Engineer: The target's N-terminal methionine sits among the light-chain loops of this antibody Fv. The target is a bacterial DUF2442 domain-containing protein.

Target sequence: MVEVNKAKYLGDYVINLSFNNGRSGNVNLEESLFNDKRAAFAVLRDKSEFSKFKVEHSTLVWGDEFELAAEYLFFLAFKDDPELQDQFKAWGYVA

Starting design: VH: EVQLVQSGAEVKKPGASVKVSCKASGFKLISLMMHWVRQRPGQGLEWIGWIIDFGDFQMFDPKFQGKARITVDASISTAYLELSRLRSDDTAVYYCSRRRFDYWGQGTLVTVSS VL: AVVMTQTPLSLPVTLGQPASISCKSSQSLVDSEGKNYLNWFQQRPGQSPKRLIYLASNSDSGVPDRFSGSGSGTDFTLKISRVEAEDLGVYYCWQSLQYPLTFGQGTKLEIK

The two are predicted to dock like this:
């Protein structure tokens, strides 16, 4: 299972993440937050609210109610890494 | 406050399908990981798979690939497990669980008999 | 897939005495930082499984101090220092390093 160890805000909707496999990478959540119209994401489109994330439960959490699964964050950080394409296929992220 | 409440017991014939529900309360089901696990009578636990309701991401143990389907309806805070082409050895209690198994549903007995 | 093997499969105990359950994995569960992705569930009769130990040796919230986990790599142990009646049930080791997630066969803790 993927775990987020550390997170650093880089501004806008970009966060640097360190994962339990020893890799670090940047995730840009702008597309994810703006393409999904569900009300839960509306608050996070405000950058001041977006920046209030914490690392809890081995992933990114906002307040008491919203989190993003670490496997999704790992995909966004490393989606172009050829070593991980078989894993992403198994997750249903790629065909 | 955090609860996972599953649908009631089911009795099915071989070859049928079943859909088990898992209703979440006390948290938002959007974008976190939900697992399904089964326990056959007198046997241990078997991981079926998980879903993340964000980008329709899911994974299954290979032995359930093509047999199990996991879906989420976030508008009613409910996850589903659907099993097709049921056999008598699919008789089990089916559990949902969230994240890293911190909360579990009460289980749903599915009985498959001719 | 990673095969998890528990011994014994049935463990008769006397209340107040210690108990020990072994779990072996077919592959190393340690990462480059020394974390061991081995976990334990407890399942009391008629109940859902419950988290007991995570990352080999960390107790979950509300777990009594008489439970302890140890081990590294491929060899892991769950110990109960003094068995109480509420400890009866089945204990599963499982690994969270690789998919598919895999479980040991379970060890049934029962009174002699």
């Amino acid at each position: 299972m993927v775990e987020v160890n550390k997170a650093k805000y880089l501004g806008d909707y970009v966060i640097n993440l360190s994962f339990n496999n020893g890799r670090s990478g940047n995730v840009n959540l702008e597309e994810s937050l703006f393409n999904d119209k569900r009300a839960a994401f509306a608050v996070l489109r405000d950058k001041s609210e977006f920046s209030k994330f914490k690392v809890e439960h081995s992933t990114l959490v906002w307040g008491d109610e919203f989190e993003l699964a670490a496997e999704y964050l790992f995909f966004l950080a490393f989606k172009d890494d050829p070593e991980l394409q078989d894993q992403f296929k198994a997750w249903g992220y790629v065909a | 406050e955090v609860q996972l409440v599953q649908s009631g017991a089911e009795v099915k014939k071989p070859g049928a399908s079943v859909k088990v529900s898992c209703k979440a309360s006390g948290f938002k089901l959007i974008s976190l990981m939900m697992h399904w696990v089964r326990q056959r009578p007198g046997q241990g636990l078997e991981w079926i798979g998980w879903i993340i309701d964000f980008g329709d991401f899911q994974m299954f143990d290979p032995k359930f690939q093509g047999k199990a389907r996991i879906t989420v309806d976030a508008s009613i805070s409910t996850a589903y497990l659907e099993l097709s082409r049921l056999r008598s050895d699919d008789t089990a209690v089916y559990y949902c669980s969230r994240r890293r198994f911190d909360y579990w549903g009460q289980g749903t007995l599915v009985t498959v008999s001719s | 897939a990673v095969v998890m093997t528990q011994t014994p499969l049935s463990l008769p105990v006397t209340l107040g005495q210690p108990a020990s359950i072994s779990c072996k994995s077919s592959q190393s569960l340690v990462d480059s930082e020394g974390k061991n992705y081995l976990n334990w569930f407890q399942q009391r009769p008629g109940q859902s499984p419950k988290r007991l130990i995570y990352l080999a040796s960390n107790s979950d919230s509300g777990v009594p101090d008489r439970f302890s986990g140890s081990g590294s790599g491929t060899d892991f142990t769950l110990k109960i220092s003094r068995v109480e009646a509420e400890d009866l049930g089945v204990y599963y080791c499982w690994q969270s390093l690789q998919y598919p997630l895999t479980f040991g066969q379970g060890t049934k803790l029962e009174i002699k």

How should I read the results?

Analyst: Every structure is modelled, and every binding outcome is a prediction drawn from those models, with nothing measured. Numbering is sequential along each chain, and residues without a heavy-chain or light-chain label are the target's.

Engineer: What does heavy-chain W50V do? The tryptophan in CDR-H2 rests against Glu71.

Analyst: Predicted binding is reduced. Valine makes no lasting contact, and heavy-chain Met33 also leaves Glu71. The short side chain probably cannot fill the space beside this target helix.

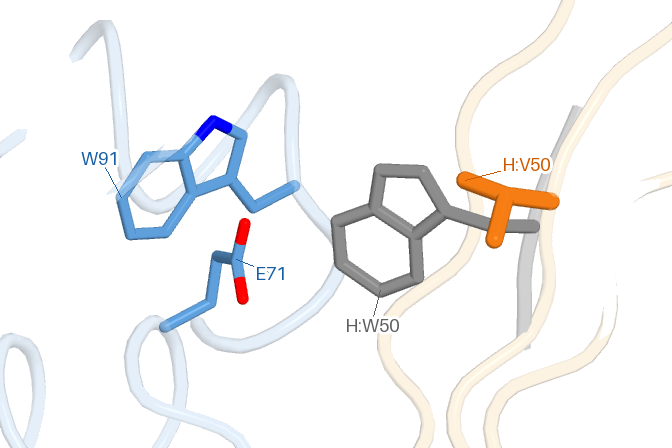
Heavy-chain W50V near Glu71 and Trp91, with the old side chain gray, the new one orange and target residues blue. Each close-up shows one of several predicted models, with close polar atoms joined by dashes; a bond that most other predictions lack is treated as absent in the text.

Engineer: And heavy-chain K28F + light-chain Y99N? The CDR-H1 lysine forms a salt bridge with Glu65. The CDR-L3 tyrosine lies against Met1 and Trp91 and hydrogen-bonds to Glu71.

▬▬▬

### DIRECTIONS
Where does the string "this" appear in the records? Copy every line that holds it.

### REPLY
Engineer: The target's N-terminal methionine sits among the light-chain loops of this antibody Fv. The target is a bacterial DUF2442 domain-containing protein.
The two are predicted to dock like this:
Analyst: Predicted binding is reduced. Valine makes no lasting contact, and heavy-chain Met33 also leaves Glu71. The short side chain probably cannot fill the space beside this target helix.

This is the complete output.